Do more: giving people the opportunity to meet their own needs
People rightly expect to receive accessible, high quality public services that they get choice and control over, but they have an increasingly important role to play if these demands are to be met in the future. This will only happen if public services can organise people and provide services in a way that leads to outputs that are empowering, coherent and offer lasting value. But how can public services make it easier for people to meet their own and other people's needs?
At the moment, many services still hold a very passive view of service users: public services provide a service that users consume with very little control or say over what they receive. All too often though this fails to address the cause of the demand, reinforces people's reliance on services, and fails to recognise that everyone has something to offer.
Increasingly we are seeing that there are huge opportunities arising from professionals joining forces with their customers or service users in ways that enable them to create much more value by working together.
Lego is a great example of a company that put the user at the centre of their product development process. When it gave customers the opportunity to submit their own product ideas, at a stroke Lego were able to reach beyond their 100 in-house product designers and tap into the creative thinking of more than 300,000 armchair designers worldwide. A design challenge they ran to mark their 50th anniversary attracted 8,000 ideas with the best ones, as voted on by customers, turned into products that were sold around the world with their creators given a share of the royalties.
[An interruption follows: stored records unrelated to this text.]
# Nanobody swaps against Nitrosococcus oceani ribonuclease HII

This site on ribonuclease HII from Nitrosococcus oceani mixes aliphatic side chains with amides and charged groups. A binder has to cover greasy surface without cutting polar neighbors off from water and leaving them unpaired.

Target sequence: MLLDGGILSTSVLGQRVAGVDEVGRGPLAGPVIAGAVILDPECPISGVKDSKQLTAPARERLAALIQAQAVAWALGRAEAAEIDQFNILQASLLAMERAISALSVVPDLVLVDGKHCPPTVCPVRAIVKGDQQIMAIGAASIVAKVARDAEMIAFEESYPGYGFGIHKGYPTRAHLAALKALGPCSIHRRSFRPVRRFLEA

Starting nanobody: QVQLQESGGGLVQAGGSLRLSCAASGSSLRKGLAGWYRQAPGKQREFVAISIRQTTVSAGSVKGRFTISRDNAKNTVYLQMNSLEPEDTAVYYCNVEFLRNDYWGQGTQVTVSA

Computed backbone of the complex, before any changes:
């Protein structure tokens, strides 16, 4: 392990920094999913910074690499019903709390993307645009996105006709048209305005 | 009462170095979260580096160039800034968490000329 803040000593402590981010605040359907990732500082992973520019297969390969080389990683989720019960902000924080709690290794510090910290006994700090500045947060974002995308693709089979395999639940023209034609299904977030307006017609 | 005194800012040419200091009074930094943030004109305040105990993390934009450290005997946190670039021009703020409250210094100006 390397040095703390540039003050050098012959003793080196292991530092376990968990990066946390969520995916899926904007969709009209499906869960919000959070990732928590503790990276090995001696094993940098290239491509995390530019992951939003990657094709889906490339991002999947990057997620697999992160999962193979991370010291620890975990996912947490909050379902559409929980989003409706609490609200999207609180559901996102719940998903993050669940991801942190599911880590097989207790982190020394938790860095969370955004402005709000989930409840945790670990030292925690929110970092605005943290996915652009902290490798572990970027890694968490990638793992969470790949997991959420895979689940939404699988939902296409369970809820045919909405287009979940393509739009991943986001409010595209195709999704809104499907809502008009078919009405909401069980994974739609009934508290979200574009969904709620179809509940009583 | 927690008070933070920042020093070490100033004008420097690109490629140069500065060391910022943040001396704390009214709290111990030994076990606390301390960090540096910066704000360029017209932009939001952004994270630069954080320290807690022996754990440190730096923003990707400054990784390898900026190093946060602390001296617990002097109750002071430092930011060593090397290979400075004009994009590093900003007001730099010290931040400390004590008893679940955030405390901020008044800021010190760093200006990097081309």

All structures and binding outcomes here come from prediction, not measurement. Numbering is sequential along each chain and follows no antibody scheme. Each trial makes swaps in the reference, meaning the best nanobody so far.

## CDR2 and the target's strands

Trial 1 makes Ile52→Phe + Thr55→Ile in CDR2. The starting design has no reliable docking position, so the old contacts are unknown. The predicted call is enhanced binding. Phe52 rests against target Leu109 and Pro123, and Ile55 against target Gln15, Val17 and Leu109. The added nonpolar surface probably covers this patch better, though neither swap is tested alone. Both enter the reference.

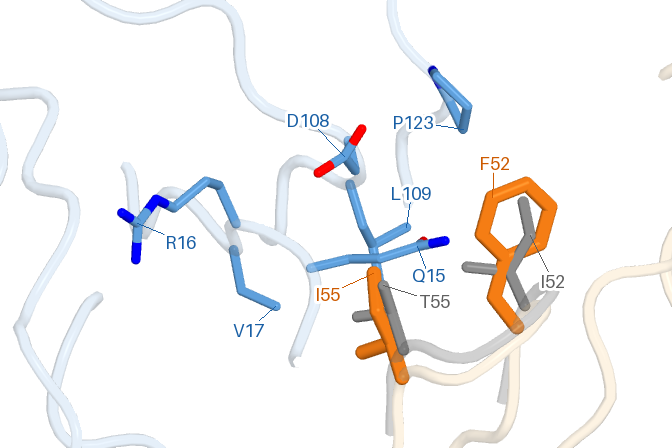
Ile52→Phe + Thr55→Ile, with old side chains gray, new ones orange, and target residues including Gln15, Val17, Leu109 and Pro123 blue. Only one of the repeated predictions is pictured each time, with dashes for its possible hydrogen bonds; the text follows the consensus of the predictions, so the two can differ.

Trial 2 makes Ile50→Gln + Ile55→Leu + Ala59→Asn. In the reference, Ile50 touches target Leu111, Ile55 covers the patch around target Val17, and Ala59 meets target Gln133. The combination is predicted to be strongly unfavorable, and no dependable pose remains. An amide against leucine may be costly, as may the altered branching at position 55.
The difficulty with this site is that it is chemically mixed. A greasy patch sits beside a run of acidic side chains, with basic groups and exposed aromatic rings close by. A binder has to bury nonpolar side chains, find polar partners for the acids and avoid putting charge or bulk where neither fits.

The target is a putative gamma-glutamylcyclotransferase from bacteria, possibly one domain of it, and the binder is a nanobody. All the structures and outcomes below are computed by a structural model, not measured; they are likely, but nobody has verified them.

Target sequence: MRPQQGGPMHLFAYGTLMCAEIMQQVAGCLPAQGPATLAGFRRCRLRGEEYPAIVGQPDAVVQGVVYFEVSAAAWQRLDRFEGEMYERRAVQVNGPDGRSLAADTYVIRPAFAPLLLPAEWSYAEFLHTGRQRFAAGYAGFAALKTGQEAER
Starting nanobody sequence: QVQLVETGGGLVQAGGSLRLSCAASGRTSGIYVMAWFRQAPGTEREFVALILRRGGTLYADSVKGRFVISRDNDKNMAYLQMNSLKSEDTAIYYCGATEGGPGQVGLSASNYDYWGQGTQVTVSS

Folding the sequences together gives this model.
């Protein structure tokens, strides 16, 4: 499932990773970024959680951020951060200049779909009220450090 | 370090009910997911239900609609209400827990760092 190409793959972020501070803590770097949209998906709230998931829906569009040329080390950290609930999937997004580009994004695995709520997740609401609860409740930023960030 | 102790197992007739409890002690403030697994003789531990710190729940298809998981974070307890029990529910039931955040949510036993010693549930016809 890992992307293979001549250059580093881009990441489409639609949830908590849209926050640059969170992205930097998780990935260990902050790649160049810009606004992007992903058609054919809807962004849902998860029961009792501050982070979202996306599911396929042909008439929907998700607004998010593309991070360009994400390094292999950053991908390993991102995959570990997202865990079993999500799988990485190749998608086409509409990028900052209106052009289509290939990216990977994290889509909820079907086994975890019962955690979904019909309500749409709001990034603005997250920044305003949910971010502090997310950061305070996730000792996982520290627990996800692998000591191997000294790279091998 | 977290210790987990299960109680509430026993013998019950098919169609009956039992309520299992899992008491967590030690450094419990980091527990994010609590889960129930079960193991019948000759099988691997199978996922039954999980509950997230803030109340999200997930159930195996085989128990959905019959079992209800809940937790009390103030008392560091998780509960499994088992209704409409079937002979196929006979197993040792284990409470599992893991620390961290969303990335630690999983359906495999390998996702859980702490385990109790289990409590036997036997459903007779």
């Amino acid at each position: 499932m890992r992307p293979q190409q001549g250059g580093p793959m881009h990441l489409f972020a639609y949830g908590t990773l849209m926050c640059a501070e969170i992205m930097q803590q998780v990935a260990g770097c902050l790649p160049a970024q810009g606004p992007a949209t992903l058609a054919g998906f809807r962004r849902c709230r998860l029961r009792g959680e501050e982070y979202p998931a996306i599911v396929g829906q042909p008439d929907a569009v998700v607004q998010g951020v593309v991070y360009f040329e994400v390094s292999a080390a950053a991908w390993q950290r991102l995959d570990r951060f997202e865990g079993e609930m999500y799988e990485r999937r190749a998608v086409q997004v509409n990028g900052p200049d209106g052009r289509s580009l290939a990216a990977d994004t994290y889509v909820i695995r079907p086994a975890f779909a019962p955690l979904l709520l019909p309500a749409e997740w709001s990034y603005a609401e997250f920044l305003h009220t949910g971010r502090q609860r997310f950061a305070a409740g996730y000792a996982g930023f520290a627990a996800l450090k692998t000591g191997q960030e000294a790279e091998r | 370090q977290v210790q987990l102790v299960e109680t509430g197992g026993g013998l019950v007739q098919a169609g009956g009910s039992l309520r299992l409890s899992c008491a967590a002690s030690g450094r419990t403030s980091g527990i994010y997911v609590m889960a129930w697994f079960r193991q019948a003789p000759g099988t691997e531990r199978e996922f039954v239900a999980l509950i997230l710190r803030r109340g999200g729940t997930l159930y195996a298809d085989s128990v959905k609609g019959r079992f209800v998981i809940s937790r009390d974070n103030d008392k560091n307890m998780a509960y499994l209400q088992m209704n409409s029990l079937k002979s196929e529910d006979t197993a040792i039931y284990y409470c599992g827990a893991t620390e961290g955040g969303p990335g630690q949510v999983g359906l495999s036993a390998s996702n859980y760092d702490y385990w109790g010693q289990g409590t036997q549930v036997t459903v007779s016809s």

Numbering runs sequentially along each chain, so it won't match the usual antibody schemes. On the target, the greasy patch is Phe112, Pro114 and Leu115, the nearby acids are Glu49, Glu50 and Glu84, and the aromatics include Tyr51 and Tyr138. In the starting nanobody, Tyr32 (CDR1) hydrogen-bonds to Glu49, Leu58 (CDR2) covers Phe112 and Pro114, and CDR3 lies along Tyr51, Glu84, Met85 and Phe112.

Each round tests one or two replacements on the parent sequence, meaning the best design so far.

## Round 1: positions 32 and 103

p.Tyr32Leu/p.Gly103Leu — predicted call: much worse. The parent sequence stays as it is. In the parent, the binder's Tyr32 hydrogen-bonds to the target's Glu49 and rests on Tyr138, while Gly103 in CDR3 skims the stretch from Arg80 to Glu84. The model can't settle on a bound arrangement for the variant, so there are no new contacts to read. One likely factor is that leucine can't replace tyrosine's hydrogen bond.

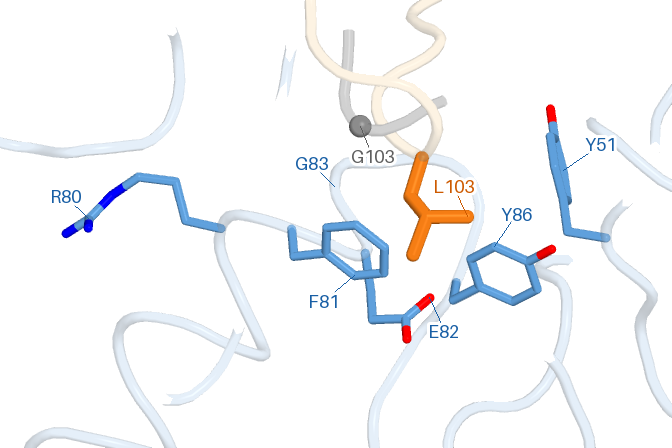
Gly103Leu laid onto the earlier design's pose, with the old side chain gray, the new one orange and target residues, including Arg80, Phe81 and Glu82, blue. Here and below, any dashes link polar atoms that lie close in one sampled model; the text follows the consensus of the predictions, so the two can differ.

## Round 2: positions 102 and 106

Collaborative technologies can play a similar role within our public services, but making this change is not solely about the application of digital tools to reach out to greater numbers of people. Crucially, service providers must be prepared to surrender a degree of control and work flexibly with service users as partners in the innovation process. For our public services, this represents a significant shift in thinking and approach, and some may find this idea unsettling because it will raise concerns about safety, reliability and the effect it will have on existing relationships.
The experience of the LIFE team, who have been working with Swindon Borough Council to support families in chronic crisis, shows that the relationship between frontline workers and families can be enhanced and improved. Although staff involved with the development of the LIFE Online tools initially shared concerns about safety, reliability and disrupting relationships, the families they were working with were extremely receptive to the new approaches and their uptake has not only brought a greater degree of openness and transparency to the programme, but has helped set the tone for their subsequent involvement with the team.
So where do collaborative technologies fit into his picture? The best innovations that have been developed through Reboot Britain all share one thing in common: the technologies they employ offer unobtrusive solutions that offer a better alternative to existing approaches.
Person to Person has helped increase involvement from younger volunteers because the service is more accessible and it is easier for them to find opportunities that are convenient for them. Similarly, part of the reason Future You has been successful is because younger people find it more accessible than Connexions; while with FLiP, drawing on their wider networks to build a personal profile, has helped individuals understand and communicate their strengths, and give them confidence ahead of interviews in a way traditional careers support has been unable to do.
In doing so, these platforms all offer solutions that make processes simpler, clearer and more accessible. They are not trying to do too much initially, and they are all clear about what their core offer is for their customers.
Although the tipping point in terms of seeing the widespread use of these kinds of technologies remains a long way off, it is clear at this early stage that they open up tremendous opportunities for public service providers, but only if they are prepared to embrace collaborative ways of working that give people an opportunity to do more for themselves.